The profound violence of this worldview is something that I was not prepared for. Literally, there's nothing which would hold any sort of check on people; anything would be approved of, and was. The SS was conceived of as the Warrior leadership of the new, renewed, German society, based on primitive Volkish principles.
Human rights are a recent phenomenon. These people wanted to turn the clock back to German society as it was after the fall of Rome but before the mass conversions to Christianity, when only a few centuries before Julius Caeser could condemn a tribe which resisted him, the Helvetii, from modern day Switzerland, to mass extermination without giving it a thought.
How do you counter something like that, something which doesn't admit any modern standards whatsoever, which doesn't bow before any accepted standards of conduct but just goes on with the brutality with no check?
Blood and soil beliefs do have something in common with the worldview of rural Anglo-Saxons in the United States; as much as this exists, it's a threat to all standards of civil behavior in the United States and in U.S. foreign policy.
Just because you've occupied a piece of land for a long time does not mean that you should be able to do whatever the fuck you want.

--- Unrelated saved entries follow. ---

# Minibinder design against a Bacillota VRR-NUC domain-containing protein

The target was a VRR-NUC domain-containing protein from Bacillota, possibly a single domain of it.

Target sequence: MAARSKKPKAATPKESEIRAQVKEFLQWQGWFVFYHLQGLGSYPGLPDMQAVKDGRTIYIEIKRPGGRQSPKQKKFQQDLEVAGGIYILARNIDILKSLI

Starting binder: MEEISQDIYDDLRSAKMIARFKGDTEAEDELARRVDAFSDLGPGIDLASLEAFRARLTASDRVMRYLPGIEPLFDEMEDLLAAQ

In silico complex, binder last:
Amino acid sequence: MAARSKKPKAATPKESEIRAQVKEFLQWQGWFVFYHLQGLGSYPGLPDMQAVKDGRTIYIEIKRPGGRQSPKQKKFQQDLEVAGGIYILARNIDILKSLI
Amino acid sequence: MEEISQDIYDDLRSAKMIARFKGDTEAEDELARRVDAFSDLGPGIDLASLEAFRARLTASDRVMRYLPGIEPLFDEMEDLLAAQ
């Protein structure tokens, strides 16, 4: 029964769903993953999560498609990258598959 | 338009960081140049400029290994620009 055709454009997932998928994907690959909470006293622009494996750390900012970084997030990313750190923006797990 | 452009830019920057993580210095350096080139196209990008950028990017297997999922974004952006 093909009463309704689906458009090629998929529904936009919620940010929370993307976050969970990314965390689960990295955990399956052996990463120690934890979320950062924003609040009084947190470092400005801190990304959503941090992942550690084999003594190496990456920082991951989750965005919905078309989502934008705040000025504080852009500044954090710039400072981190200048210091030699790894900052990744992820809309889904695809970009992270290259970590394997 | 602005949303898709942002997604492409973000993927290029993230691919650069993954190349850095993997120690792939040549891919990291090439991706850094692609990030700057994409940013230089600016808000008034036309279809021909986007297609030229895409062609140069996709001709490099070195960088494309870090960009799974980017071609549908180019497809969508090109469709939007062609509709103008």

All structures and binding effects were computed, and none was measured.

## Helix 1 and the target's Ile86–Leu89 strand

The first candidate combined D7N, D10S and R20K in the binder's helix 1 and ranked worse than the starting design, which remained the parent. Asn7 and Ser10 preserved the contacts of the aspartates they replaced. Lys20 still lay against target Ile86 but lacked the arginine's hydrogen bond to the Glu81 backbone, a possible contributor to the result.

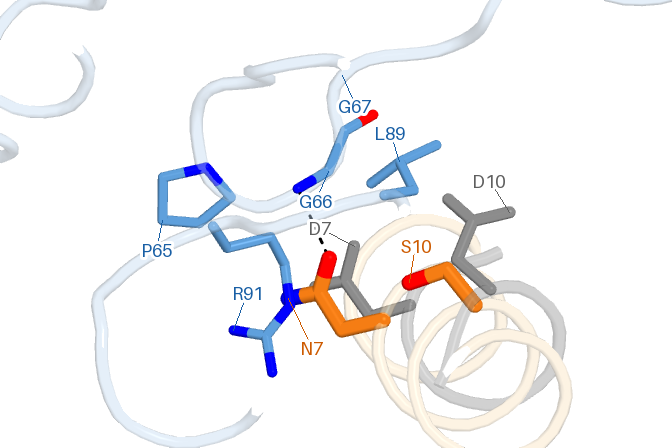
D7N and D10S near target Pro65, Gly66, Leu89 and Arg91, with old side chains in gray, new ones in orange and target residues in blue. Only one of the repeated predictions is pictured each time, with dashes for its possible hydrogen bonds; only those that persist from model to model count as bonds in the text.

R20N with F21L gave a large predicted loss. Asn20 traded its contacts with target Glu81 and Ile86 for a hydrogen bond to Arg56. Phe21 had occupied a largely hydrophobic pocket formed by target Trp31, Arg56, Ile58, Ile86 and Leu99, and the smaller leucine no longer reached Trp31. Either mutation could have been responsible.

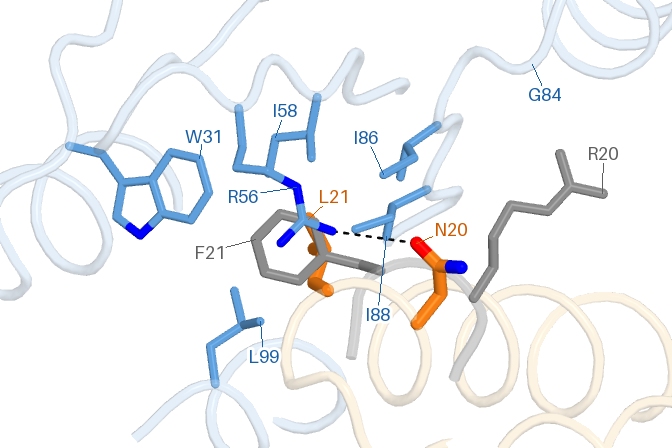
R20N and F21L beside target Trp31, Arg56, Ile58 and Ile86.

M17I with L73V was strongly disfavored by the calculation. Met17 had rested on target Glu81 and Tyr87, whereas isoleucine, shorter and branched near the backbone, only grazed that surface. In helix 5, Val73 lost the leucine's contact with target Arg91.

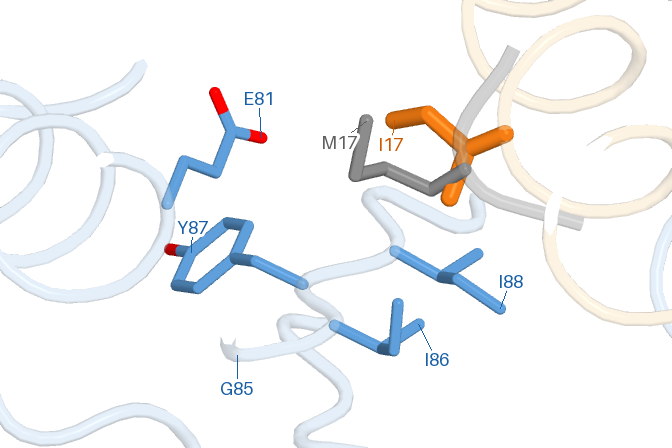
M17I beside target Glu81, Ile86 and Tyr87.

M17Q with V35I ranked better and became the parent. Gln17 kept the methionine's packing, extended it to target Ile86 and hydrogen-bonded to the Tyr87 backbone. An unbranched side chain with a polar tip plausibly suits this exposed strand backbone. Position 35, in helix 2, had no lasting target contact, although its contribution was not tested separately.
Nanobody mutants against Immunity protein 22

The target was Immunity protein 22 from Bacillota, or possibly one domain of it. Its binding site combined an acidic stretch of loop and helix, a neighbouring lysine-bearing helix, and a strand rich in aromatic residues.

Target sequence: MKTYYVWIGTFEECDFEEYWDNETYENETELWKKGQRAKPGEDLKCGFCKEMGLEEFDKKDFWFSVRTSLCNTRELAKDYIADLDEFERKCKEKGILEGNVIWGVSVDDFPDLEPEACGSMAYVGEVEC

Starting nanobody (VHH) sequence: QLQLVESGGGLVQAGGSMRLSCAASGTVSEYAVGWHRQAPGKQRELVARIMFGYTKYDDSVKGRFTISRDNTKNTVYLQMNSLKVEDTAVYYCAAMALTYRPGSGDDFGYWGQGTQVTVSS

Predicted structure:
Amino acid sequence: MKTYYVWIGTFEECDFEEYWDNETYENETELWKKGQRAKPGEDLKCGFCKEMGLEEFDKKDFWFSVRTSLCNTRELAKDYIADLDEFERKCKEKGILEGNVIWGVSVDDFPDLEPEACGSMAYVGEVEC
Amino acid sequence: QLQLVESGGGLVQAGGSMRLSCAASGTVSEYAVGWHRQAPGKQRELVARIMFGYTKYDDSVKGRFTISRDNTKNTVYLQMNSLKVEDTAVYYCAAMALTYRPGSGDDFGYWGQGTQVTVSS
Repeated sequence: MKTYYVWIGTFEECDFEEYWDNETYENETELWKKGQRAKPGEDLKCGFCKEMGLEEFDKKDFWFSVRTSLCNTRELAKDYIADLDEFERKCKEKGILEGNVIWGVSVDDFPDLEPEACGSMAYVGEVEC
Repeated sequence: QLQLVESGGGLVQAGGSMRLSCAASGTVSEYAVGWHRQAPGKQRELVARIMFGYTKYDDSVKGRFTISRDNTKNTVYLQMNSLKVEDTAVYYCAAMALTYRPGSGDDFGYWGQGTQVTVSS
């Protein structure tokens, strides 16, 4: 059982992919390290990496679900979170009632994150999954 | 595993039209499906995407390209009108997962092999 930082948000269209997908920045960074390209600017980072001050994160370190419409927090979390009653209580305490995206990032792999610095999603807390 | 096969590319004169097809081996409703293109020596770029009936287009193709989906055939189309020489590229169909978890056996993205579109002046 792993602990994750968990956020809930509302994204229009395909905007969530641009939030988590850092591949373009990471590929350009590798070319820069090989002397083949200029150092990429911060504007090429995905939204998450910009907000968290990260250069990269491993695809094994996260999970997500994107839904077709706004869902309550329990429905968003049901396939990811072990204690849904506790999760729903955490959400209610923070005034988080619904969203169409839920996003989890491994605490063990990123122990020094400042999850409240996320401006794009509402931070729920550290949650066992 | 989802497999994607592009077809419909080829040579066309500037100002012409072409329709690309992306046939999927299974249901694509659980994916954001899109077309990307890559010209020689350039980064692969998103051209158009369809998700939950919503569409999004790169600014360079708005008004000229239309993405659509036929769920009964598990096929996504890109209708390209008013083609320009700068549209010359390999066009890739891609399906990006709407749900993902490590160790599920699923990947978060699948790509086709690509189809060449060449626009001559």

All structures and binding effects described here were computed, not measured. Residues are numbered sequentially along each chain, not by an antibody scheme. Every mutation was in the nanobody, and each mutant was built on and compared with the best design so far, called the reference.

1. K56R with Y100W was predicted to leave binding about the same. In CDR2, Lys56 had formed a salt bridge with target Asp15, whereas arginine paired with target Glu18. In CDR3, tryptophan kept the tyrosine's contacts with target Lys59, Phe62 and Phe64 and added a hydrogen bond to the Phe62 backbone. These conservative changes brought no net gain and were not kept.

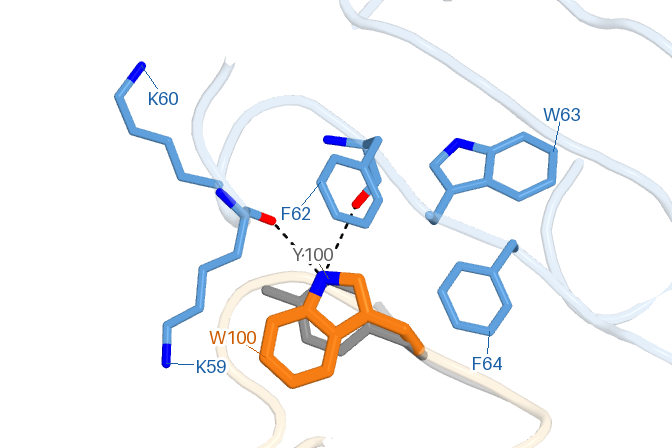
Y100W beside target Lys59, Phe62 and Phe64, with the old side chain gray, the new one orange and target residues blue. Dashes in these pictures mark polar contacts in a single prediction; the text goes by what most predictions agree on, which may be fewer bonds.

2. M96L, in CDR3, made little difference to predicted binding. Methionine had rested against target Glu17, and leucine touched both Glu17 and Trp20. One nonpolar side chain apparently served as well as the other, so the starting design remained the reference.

The type of rhetoric which draws on this current of thought, unconsciously or not, is very comforting to those who are already privileged by their skin color in society, because it says that they don't have to consider anything beyond their experience, they don't have to give a damn about anyone who looks different than they do or who believes something different than they do, they don't have to care about international affairs, or about having some decent standard in the international dealings of the U.S. It is an ultimate and total refusal to have any truck whatsoever with the world outside their little bubble.
And it's just as dangerous here in the U.S. as it would be in any other country.